Result: Average cost per document dropped from $0.08 to $0.015, a 81% reduction. Quality monitoring showed 97% of outputs met acceptance thresholds, with the 3% failures concentrated in novel document types now flagged for human review.
Monitoring Router Performance
A router is only as good as its feedback loop. Monitor routing decisions to identify systematic quality issues, cost overruns, and opportunities for optimization.
Track these metrics per route: quality scores, latency percentiles, cost per request, and escalation rates. A route with high escalation rates may indicate the quality threshold is set too low or the smaller model is underperforming for that task type.

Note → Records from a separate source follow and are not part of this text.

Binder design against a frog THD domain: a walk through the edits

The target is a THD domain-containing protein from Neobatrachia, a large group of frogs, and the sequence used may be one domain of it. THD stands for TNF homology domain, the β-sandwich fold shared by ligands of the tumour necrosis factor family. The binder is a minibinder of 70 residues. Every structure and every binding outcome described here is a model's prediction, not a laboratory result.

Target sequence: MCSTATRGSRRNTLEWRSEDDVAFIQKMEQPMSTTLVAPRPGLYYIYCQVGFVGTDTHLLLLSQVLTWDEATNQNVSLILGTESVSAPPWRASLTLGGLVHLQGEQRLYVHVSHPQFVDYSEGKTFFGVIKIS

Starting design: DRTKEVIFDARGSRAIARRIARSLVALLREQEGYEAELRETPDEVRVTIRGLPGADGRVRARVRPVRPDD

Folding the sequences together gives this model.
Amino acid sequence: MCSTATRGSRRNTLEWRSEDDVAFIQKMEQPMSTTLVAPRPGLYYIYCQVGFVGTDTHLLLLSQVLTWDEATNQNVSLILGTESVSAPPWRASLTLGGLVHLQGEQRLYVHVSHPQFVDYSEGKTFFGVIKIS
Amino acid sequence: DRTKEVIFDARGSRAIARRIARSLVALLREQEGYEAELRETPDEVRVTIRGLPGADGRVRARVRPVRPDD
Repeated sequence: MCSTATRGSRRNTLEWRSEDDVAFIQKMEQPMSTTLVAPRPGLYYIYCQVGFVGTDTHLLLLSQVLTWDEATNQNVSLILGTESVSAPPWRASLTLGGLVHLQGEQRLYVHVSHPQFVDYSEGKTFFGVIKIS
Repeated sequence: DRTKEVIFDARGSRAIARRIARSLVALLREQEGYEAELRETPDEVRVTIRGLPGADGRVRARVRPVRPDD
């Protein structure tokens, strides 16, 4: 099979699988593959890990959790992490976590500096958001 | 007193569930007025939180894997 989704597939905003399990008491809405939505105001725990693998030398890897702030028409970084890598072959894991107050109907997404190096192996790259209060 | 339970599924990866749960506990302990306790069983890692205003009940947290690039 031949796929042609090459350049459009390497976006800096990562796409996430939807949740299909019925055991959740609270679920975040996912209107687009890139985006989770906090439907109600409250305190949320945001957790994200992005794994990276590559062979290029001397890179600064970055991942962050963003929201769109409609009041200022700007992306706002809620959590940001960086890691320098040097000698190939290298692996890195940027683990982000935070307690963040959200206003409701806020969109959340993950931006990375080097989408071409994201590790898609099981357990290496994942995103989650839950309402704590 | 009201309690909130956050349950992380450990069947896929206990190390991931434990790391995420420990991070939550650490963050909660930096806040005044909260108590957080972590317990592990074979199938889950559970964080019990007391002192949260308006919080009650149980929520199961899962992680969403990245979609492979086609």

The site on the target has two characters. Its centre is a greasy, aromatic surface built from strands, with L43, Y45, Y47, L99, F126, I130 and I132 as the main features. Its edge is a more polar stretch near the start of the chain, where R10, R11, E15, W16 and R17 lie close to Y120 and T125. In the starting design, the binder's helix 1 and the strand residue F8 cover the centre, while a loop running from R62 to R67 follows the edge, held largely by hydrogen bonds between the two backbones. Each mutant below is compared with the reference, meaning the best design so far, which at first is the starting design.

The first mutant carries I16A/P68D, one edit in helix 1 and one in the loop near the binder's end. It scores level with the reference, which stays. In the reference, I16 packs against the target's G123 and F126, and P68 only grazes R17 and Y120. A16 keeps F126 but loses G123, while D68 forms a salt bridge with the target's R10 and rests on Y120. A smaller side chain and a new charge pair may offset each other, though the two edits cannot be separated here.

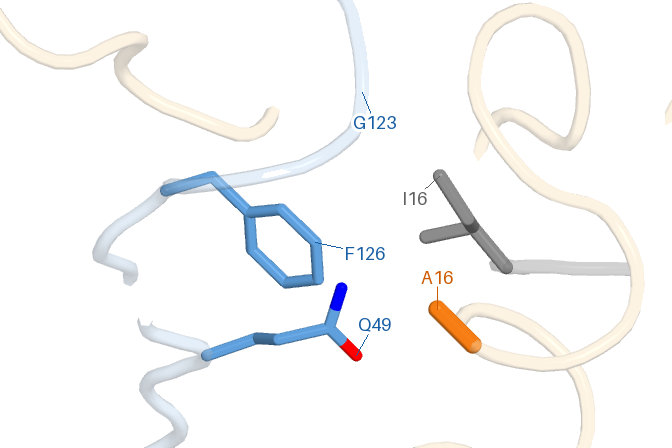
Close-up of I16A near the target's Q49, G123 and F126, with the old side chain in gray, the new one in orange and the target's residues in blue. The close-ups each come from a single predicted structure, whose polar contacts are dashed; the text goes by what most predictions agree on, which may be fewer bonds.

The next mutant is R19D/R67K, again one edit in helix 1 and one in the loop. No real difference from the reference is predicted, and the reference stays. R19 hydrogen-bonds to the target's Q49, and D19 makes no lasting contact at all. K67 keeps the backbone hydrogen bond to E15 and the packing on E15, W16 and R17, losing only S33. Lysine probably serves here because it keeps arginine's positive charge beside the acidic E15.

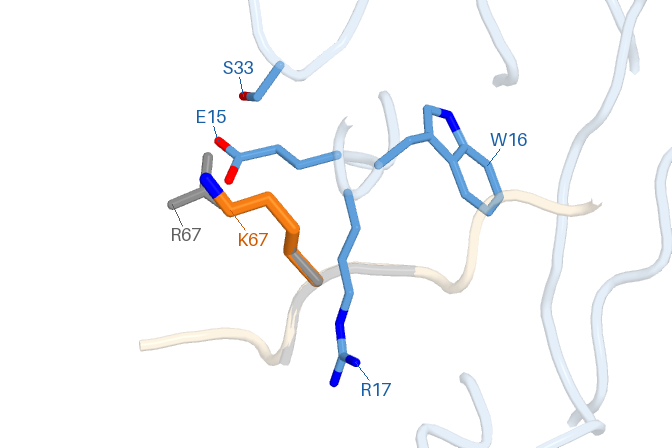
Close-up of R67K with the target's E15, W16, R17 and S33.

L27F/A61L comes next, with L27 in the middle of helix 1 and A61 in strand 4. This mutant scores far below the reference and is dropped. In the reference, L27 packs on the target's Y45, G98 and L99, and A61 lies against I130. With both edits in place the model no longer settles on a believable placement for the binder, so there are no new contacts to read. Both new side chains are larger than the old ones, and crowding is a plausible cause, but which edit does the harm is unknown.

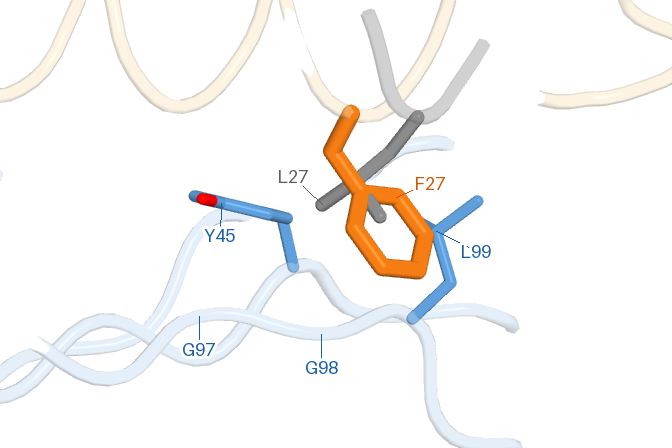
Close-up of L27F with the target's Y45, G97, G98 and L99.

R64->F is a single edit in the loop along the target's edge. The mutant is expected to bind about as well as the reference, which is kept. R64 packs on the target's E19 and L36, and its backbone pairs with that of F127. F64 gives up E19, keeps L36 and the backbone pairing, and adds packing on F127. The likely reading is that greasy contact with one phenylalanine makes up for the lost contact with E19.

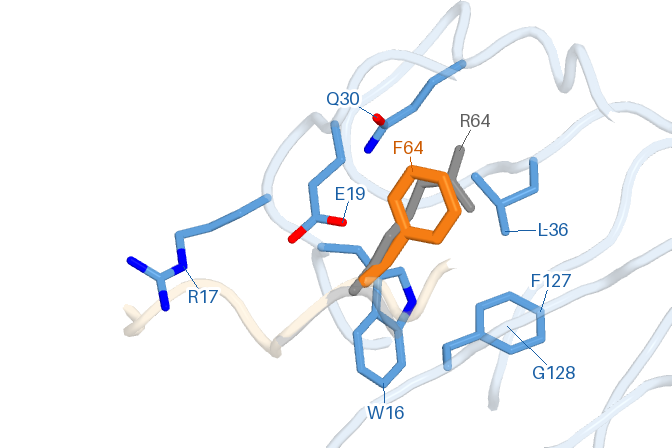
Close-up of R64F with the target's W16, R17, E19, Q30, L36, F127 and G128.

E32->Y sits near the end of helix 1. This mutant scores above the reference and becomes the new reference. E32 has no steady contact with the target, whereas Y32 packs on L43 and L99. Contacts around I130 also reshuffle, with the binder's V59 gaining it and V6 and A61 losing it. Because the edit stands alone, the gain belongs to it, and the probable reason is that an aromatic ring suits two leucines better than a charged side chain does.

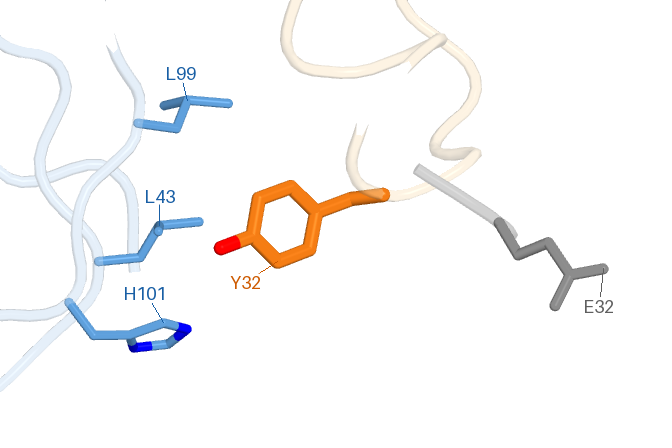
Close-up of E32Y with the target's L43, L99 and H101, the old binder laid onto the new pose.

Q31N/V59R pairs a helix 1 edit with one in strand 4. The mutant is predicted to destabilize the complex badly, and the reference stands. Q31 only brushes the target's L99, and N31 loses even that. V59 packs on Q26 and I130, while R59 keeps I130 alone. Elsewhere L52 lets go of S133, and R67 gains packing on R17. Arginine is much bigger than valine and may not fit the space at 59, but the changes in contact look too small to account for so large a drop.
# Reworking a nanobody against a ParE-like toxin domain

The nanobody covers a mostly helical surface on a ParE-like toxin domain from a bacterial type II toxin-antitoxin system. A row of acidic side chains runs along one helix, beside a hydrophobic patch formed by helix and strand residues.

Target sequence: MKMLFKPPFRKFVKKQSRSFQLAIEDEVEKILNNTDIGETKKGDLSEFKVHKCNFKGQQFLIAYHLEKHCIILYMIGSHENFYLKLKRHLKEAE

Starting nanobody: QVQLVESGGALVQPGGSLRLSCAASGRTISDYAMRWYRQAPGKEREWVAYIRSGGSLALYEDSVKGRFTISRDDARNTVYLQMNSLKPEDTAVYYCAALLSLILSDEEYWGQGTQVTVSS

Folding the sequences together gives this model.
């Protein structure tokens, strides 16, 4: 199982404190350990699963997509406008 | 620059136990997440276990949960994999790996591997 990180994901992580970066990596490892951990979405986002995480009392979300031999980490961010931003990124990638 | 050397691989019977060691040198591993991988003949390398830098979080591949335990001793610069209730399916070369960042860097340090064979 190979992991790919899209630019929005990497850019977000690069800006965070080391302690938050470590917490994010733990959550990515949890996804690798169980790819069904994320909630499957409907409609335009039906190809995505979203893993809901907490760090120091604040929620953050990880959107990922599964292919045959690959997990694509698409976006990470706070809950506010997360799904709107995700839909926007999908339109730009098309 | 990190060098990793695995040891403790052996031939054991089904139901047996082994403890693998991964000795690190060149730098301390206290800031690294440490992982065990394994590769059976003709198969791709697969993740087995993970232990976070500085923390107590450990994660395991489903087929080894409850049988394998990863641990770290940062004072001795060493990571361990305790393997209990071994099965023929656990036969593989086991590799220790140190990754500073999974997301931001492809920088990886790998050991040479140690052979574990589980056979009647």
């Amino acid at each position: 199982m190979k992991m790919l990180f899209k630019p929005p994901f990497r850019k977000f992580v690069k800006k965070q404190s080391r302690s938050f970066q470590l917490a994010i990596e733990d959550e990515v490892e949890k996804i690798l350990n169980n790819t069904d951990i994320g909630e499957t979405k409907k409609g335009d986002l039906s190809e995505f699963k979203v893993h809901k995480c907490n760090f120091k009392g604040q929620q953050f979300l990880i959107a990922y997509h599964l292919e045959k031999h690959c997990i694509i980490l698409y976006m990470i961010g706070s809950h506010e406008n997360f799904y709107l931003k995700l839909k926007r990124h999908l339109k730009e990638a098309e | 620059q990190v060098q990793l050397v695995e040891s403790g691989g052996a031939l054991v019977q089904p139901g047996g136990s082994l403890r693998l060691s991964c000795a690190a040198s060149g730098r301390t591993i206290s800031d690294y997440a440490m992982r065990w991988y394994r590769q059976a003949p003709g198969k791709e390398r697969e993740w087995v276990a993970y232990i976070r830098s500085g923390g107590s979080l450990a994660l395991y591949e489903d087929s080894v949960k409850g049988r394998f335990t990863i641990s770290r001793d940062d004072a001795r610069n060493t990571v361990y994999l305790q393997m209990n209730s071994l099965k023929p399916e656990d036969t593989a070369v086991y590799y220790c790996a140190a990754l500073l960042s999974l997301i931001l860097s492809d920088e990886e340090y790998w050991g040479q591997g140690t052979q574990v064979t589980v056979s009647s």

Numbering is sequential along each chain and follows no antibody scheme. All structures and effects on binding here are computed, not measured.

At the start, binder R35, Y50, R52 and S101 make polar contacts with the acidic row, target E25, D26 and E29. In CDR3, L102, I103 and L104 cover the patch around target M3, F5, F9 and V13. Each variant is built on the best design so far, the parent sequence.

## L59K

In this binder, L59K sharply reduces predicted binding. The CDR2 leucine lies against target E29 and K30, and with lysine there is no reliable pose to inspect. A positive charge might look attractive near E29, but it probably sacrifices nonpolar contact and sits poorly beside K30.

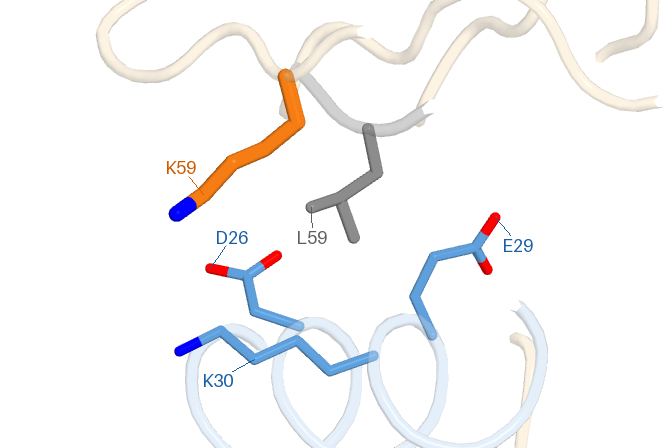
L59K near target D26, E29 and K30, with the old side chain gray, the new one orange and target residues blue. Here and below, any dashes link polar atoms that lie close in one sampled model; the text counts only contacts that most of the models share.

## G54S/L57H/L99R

Watch for Router Degradation
Model capabilities change over time. A model that was adequate for a task six months ago may be inadequate today as task complexity increases or as the model is updated. Re-evaluate routing rules when model versions change or when you observe quality drift.
Cross-References
For architecture patterns that integrate with routing, see Chapter 15.1 Architecture Spectrum. For evaluation frameworks to measure routing quality, see Chapter 24 Evaluation. For cost monitoring and optimization, see Section 16.5 Latency, Cost, and Quality Trade-offs.
Section Summary
Model routers direct requests to appropriate models based on task requirements, cost constraints, and quality targets. Rule-based routing works well for simple distributions; classifier-based routing handles more complexity. Cost-aware routing explicitly optimizes quality per dollar. Cascaded routing minimizes cost through escalation; parallel routing minimizes latency through simultaneous requests. Router performance must be monitored continuously, and routing rules should evolve as models and tasks change.